Requirement: Would you transcribe each entry precisely as it stands, setting aside any images?

Provided material:
%%
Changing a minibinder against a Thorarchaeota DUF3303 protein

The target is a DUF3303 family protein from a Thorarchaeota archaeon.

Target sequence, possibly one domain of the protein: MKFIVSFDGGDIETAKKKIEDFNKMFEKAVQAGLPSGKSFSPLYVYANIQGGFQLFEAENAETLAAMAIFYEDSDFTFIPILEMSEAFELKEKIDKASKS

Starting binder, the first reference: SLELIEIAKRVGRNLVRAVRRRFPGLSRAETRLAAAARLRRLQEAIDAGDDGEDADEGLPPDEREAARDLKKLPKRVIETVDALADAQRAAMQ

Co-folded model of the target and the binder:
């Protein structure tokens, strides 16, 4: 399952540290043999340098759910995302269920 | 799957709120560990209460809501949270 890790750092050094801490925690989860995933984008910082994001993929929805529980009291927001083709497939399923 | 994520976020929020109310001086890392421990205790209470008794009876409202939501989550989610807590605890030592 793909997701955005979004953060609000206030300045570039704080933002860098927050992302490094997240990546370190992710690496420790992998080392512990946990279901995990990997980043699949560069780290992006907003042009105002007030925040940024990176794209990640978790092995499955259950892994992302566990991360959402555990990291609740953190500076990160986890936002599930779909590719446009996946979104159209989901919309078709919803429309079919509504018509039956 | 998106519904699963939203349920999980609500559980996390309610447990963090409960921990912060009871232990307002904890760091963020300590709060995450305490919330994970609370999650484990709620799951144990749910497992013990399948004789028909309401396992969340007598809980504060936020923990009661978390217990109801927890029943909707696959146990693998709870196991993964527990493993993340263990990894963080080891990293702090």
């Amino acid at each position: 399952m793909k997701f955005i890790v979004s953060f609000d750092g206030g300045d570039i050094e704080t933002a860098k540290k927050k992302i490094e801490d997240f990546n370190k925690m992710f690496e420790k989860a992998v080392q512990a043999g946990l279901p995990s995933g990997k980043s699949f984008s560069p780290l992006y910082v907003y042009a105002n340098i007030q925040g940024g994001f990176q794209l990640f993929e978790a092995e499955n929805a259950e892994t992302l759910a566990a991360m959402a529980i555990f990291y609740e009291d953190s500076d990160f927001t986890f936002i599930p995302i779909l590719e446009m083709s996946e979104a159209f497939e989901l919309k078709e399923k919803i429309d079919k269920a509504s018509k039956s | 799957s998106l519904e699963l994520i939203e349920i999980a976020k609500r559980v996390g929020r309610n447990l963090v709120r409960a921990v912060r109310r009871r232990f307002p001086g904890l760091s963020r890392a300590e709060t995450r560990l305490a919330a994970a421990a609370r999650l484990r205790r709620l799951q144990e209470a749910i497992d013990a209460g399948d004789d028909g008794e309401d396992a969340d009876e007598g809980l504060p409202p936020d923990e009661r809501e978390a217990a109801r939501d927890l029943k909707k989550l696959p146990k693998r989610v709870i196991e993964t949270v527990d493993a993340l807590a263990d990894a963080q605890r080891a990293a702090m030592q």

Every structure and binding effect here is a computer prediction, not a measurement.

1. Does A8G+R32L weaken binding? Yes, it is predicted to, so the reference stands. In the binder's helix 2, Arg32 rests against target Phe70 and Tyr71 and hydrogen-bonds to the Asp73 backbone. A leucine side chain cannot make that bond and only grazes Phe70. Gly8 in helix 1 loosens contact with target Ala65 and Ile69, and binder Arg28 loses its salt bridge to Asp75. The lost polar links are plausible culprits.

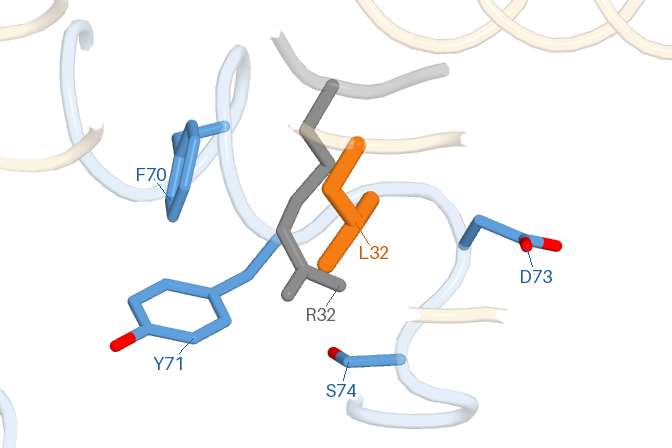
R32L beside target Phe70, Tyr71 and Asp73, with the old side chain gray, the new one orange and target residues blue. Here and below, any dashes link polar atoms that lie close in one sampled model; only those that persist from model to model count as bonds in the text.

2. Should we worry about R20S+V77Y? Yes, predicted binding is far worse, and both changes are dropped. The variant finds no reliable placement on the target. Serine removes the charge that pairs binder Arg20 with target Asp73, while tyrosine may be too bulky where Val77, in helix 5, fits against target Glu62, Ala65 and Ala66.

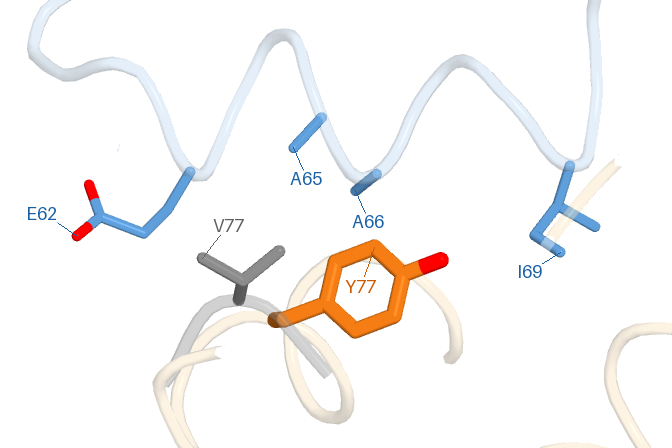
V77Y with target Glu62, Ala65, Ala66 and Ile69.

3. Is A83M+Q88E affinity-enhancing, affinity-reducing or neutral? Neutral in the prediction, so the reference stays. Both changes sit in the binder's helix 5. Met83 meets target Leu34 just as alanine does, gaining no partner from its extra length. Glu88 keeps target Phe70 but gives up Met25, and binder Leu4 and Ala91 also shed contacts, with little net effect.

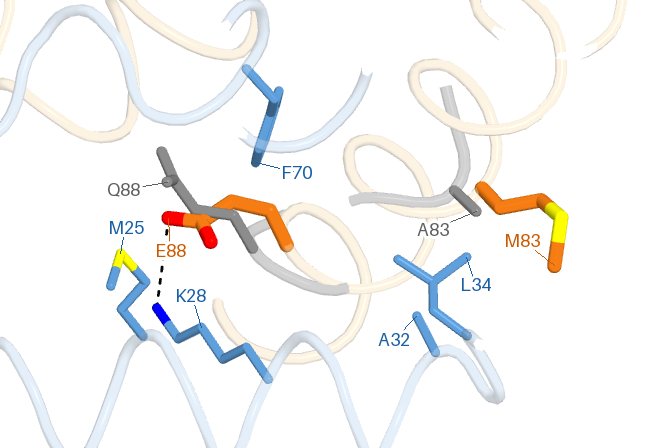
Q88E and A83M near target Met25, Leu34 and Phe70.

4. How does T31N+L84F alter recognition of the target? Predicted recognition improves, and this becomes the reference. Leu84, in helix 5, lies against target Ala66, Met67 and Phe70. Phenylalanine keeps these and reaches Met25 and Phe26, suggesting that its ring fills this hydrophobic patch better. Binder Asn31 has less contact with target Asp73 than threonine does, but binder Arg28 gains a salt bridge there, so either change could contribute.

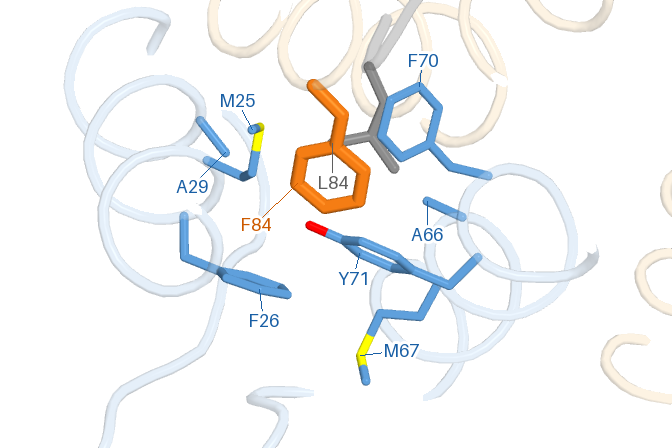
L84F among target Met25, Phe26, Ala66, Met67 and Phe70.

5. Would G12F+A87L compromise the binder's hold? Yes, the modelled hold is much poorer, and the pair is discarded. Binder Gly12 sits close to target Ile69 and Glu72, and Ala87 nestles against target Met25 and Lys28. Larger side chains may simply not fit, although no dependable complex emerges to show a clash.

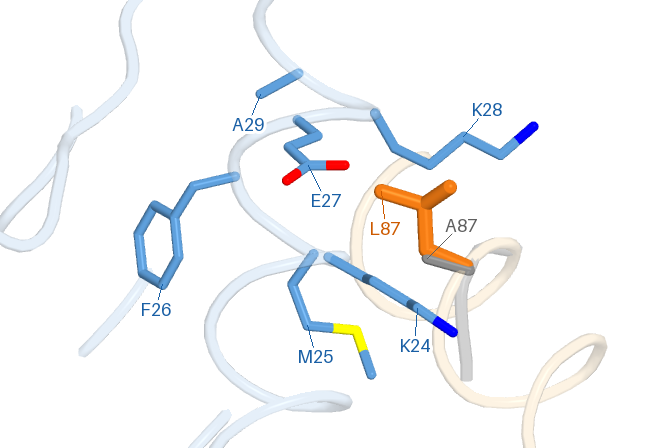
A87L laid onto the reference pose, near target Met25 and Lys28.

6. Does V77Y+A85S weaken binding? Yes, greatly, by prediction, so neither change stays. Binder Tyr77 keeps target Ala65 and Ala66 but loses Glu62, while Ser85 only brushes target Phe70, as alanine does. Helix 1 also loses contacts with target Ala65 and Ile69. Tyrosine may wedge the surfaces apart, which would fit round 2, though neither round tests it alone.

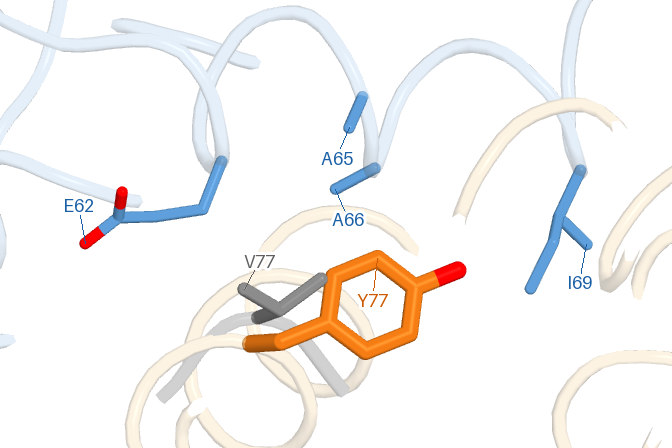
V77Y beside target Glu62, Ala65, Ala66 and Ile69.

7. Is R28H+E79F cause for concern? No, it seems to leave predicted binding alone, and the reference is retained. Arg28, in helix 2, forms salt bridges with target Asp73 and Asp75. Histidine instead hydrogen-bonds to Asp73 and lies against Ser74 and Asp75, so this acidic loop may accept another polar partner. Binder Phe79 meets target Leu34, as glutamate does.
%%
Response below:
Changing a minibinder against a Thorarchaeota DUF3303 protein

The target is a DUF3303 family protein from a Thorarchaeota archaeon.

Target sequence, possibly one domain of the protein: MKFIVSFDGGDIETAKKKIEDFNKMFEKAVQAGLPSGKSFSPLYVYANIQGGFQLFEAENAETLAAMAIFYEDSDFTFIPILEMSEAFELKEKIDKASKS

Starting binder, the first reference: SLELIEIAKRVGRNLVRAVRRRFPGLSRAETRLAAAARLRRLQEAIDAGDDGEDADEGLPPDEREAARDLKKLPKRVIETVDALADAQRAAMQ

Co-folded model of the target and the binder:
């Protein structure tokens, strides 16, 4: 399952540290043999340098759910995302269920 | 799957709120560990209460809501949270 890790750092050094801490925690989860995933984008910082994001993929929805529980009291927001083709497939399923 | 994520976020929020109310001086890392421990205790209470008794009876409202939501989550989610807590605890030592 793909997701955005979004953060609000206030300045570039704080933002860098927050992302490094997240990546370190992710690496420790992998080392512990946990279901995990990997980043699949560069780290992006907003042009105002007030925040940024990176794209990640978790092995499955259950892994992302566990991360959402555990990291609740953190500076990160986890936002599930779909590719446009996946979104159209989901919309078709919803429309079919509504018509039956 | 998106519904699963939203349920999980609500559980996390309610447990963090409960921990912060009871232990307002904890760091963020300590709060995450305490919330994970609370999650484990709620799951144990749910497992013990399948004789028909309401396992969340007598809980504060936020923990009661978390217990109801927890029943909707696959146990693998709870196991993964527990493993993340263990990894963080080891990293702090």
């Amino acid at each position: 399952m793909k997701f955005i890790v979004s953060f609000d750092g206030g300045d570039i050094e704080t933002a860098k540290k927050k992302i490094e801490d997240f990546n370190k925690m992710f690496e420790k989860a992998v080392q512990a043999g946990l279901p995990s995933g990997k980043s699949f984008s560069p780290l992006y910082v907003y042009a105002n340098i007030q925040g940024g994001f990176q794209l990640f993929e978790a092995e499955n929805a259950e892994t992302l759910a566990a991360m959402a529980i555990f990291y609740e009291d953190s500076d990160f927001t986890f936002i599930p995302i779909l590719e446009m083709s996946e979104a159209f497939e989901l919309k078709e399923k919803i429309d079919k269920a509504s018509k039956s | 799957s998106l519904e699963l994520i939203e349920i999980a976020k609500r559980v996390g929020r309610n447990l963090v709120r409960a921990v912060r109310r009871r232990f307002p001086g904890l760091s963020r890392a300590e709060t995450r560990l305490a919330a994970a421990a609370r999650l484990r205790r709620l799951q144990e209470a749910i497992d013990a209460g399948d004789d028909g008794e309401d396992a969340d009876e007598g809980l504060p409202p936020d923990e009661r809501e978390a217990a109801r939501d927890l029943k909707k989550l696959p146990k693998r989610v709870i196991e993964t949270v527990d493993a993340l807590a263990d990894a963080q605890r080891a990293a702090m030592q």

Every structure and binding effect here is a computer prediction, not a measurement.

1. Does A8G+R32L weaken binding? Yes, it is predicted to, so the reference stands. In the binder's helix 2, Arg32 rests against target Phe70 and Tyr71 and hydrogen-bonds to the Asp73 backbone. A leucine side chain cannot make that bond and only grazes Phe70. Gly8 in helix 1 loosens contact with target Ala65 and Ile69, and binder Arg28 loses its salt bridge to Asp75. The lost polar links are plausible culprits.

R32L beside target Phe70, Tyr71 and Asp73, with the old side chain gray, the new one orange and target residues blue. Here and below, any dashes link polar atoms that lie close in one sampled model; only those that persist from model to model count as bonds in the text.

2. Should we worry about R20S+V77Y? Yes, predicted binding is far worse, and both changes are dropped. The variant finds no reliable placement on the target. Serine removes the charge that pairs binder Arg20 with target Asp73, while tyrosine may be too bulky where Val77, in helix 5, fits against target Glu62, Ala65 and Ala66.

V77Y with target Glu62, Ala65, Ala66 and Ile69.

3. Is A83M+Q88E affinity-enhancing, affinity-reducing or neutral? Neutral in the prediction, so the reference stays. Both changes sit in the binder's helix 5. Met83 meets target Leu34 just as alanine does, gaining no partner from its extra length. Glu88 keeps target Phe70 but gives up Met25, and binder Leu4 and Ala91 also shed contacts, with little net effect.

Q88E and A83M near target Met25, Leu34 and Phe70.

4. How does T31N+L84F alter recognition of the target? Predicted recognition improves, and this becomes the reference. Leu84, in helix 5, lies against target Ala66, Met67 and Phe70. Phenylalanine keeps these and reaches Met25 and Phe26, suggesting that its ring fills this hydrophobic patch better. Binder Asn31 has less contact with target Asp73 than threonine does, but binder Arg28 gains a salt bridge there, so either change could contribute.

L84F among target Met25, Phe26, Ala66, Met67 and Phe70.

5. Would G12F+A87L compromise the binder's hold? Yes, the modelled hold is much poorer, and the pair is discarded. Binder Gly12 sits close to target Ile69 and Glu72, and Ala87 nestles against target Met25 and Lys28. Larger side chains may simply not fit, although no dependable complex emerges to show a clash.

A87L laid onto the reference pose, near target Met25 and Lys28.

6. Does V77Y+A85S weaken binding? Yes, greatly, by prediction, so neither change stays. Binder Tyr77 keeps target Ala65 and Ala66 but loses Glu62, while Ser85 only brushes target Phe70, as alanine does. Helix 1 also loses contacts with target Ala65 and Ile69. Tyrosine may wedge the surfaces apart, which would fit round 2, though neither round tests it alone.

V77Y beside target Glu62, Ala65, Ala66 and Ile69.

7. Is R28H+E79F cause for concern? No, it seems to leave predicted binding alone, and the reference is retained. Arg28, in helix 2, forms salt bridges with target Asp73 and Asp75. Histidine instead hydrogen-bonds to Asp73 and lies against Ser74 and Asp75, so this acidic loop may accept another polar partner. Binder Phe79 meets target Leu34, as glutamate does.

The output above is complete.